俞寒见状连忙说道:“这位道友好,在下于符箓一道稍有研究,前段时间见了道友所制掌心符,心中有感,觉得道友这符箓似乎有另辟蹊径的奥妙,便劳烦这位小兄弟为我引路,冒犯前来,还请恕罪。”
那人闻言脚步停了下来,转身疑惑道:“哦?你也会制符?依你之见,我的掌心符如何另辟蹊径了?”
俞寒见他发问,便回答道:“附灵一脉符箓本就是特殊的存在,尽管如此,世间出现的此类符箓,也基本都是附法器法宝之灵,符箓兽傀之灵等,像兄台所制这掌心符,附的是修士一击之力,却是别出心裁了,至少在罕见中显得更为罕见。”
那人听完脸上闪过不小的异色,语气放缓道:“看来道友符箓造诣相当不凡呐,既如此,那便请进吧。”
说着此人将房门打开,做出个请的手势,摊子主见他没了脾气,本来还有些懊悔的心情顿时放松了下来。
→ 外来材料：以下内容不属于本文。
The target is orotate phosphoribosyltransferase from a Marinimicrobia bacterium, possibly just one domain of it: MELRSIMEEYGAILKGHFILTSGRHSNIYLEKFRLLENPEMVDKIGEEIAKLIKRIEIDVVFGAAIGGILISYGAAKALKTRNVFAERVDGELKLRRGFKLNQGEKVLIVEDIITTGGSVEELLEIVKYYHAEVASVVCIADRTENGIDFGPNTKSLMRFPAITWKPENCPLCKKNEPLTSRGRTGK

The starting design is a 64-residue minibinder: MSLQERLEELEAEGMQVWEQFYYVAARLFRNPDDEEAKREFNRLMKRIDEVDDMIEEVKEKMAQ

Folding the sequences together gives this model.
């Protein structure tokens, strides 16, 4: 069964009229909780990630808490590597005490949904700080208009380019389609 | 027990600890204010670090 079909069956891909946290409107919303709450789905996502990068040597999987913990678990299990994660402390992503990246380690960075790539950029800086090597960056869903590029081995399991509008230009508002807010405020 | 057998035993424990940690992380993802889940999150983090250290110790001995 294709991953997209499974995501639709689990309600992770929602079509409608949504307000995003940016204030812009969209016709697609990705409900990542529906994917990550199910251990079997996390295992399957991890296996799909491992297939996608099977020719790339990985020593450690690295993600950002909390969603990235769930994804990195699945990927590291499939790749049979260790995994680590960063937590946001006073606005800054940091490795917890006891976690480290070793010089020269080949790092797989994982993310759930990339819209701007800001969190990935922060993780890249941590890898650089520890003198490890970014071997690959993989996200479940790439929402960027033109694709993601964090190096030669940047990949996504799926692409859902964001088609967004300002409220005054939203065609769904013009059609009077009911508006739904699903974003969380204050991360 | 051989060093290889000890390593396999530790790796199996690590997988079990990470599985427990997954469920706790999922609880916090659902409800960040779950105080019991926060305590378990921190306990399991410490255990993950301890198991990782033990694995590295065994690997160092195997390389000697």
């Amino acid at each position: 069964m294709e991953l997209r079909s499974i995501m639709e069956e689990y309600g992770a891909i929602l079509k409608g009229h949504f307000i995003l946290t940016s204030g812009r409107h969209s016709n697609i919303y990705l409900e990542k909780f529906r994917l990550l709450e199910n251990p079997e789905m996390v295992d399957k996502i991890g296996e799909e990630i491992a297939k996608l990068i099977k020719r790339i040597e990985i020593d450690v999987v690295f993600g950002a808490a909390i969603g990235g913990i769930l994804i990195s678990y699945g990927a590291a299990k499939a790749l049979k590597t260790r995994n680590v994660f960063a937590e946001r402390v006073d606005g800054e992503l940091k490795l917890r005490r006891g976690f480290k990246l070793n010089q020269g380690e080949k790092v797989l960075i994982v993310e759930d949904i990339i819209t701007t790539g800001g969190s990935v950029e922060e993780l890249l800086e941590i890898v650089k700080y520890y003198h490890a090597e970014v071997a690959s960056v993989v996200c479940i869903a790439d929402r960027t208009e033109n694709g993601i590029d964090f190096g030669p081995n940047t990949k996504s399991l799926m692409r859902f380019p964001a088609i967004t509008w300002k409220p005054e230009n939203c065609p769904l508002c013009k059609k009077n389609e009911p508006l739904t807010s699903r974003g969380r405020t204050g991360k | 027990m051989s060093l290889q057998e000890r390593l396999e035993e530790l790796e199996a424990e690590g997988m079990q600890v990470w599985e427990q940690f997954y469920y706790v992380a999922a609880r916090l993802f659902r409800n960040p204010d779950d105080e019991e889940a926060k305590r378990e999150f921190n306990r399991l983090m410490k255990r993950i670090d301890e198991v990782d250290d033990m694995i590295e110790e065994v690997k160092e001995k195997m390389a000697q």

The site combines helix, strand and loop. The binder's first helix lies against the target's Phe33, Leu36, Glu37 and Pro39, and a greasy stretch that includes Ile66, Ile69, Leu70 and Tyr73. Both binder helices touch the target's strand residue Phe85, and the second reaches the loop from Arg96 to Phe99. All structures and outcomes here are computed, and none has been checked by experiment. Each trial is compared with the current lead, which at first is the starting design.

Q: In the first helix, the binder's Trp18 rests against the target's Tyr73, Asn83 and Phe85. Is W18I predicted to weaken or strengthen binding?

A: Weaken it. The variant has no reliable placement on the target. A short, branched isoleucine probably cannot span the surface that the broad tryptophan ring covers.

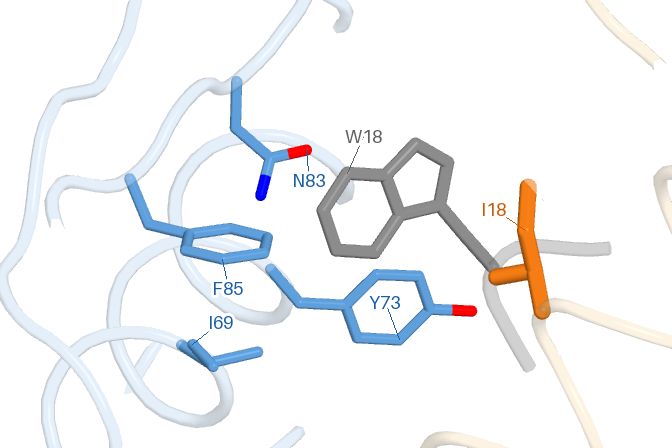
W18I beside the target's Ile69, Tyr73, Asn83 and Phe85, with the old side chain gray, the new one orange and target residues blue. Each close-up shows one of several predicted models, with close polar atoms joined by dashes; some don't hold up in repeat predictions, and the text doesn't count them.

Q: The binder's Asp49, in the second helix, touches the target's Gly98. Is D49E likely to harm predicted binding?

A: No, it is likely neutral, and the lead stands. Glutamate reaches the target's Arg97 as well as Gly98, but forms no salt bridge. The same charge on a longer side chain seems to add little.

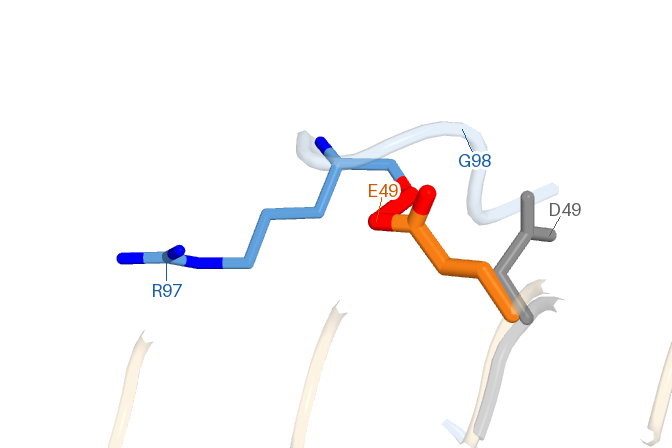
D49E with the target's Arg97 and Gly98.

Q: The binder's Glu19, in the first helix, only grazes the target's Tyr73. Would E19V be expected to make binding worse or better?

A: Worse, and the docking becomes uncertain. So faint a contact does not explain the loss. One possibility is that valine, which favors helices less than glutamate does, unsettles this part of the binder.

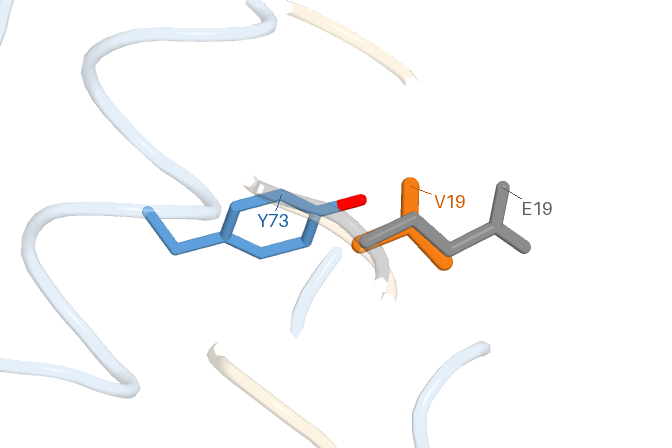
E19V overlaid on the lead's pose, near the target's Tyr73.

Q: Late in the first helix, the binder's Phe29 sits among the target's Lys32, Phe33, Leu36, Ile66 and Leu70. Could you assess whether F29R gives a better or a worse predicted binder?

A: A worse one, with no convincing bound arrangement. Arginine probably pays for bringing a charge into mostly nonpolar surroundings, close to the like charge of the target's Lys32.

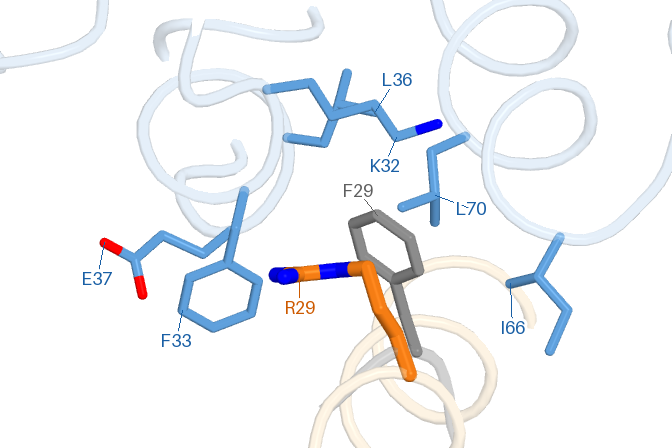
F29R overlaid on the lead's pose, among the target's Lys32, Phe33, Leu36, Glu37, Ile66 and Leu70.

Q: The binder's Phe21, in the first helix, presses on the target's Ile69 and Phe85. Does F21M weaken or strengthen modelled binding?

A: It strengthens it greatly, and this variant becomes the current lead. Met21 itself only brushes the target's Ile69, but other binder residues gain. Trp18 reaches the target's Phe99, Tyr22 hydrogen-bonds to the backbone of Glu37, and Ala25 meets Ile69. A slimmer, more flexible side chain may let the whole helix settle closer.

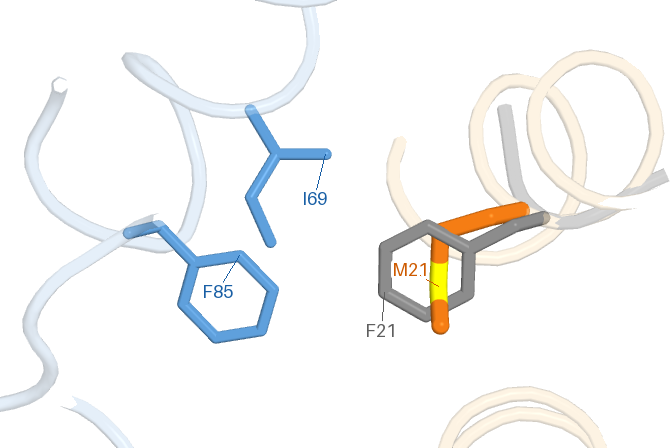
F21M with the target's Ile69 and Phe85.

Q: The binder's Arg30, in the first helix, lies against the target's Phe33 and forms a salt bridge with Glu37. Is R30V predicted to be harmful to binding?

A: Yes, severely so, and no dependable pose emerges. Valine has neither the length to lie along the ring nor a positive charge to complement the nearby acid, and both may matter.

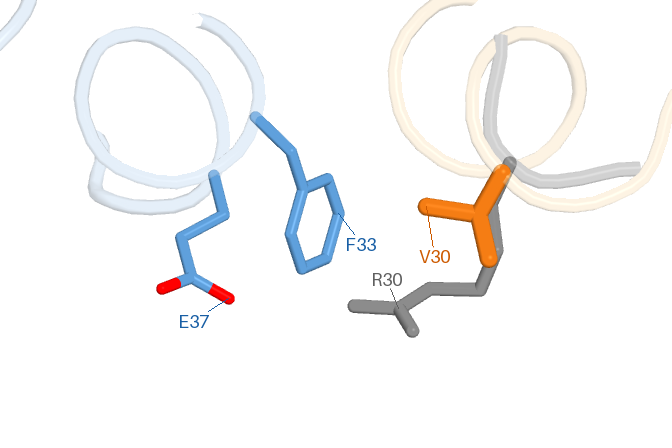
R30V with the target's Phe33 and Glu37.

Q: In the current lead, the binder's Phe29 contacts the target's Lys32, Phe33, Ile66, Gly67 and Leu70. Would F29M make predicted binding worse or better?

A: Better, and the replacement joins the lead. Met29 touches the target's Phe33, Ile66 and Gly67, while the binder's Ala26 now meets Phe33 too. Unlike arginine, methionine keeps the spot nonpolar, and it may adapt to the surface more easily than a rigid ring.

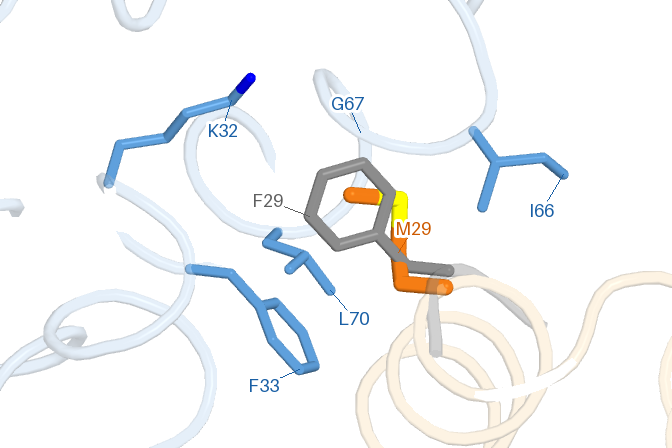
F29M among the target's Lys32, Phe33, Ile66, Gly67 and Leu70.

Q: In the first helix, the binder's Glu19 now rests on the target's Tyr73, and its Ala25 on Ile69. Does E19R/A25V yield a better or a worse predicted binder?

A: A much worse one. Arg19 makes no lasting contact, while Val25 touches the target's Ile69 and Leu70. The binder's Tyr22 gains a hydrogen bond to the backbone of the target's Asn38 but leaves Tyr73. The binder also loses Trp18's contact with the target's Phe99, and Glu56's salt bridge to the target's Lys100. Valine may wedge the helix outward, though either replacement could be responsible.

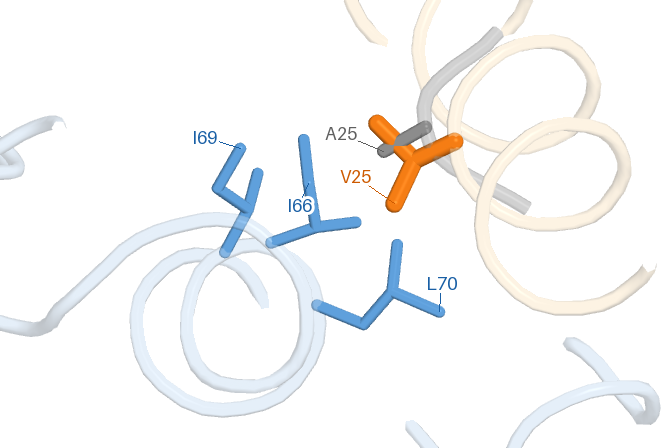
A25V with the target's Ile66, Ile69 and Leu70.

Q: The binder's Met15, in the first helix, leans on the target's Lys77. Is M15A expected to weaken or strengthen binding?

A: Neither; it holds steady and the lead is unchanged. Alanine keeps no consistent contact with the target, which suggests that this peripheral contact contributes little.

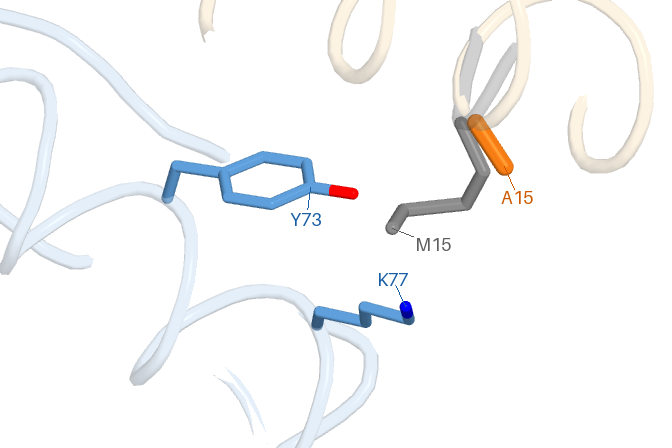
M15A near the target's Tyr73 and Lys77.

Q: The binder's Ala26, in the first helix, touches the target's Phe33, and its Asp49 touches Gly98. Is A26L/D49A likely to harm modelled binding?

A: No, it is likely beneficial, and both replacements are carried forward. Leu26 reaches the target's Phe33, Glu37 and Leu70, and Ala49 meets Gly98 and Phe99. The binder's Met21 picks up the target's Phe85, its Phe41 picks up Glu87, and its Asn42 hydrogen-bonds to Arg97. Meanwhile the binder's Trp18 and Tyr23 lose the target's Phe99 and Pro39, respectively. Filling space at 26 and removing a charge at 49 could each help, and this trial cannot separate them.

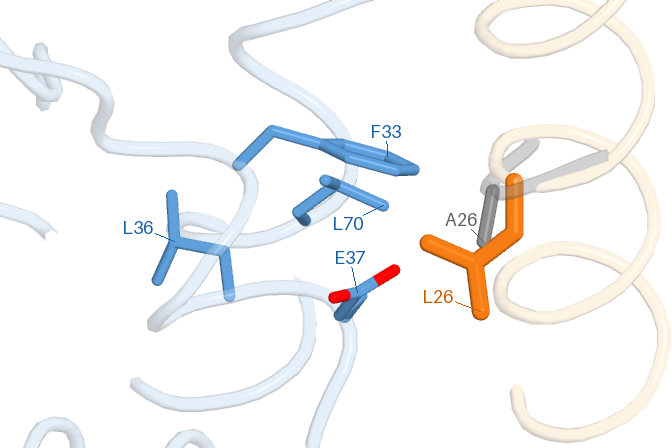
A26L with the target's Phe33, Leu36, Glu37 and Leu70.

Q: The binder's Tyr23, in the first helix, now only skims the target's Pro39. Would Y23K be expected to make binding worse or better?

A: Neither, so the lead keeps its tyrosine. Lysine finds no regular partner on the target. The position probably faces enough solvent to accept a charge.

“小皮子,这趟你擅作主张,罚你帮我去坊市买一缸灵酒回来孝敬我,快去快去。”
“啊?”这位叫做小皮子的摊子主一脸肉疼之色,这一缸灵酒少说也得将近二十块灵石,“一缸,大师你喝的完吗?”
“你管我喝不喝的完,喝不完也是我的酒,快去!”
那小皮哎嚎一声,转身又取出那金闪闪的小悬叶,往坊市飞去。
这人将俞寒让进屋内,俞寒只见扑鼻一阵浓郁花香,这屋子里竟也打扮的精致不已,桌椅板凳雕刻精美,字画玉瓶点缀其间,一张明显的双人大床更是宛如闺房,果不其然,床前还放着一座梳妆台。
俞寒甚感讶异,“敢问这是道友与夫人的寝居吗?”
那人闻言忽的黯然神伤,摇头道:“不是。”
俞寒闻言心中奇怪更甚,却也不再多说。
两人坐下,这人给俞寒斟了一杯茶,开口问道:“还没请教道友姓名,师从何方?”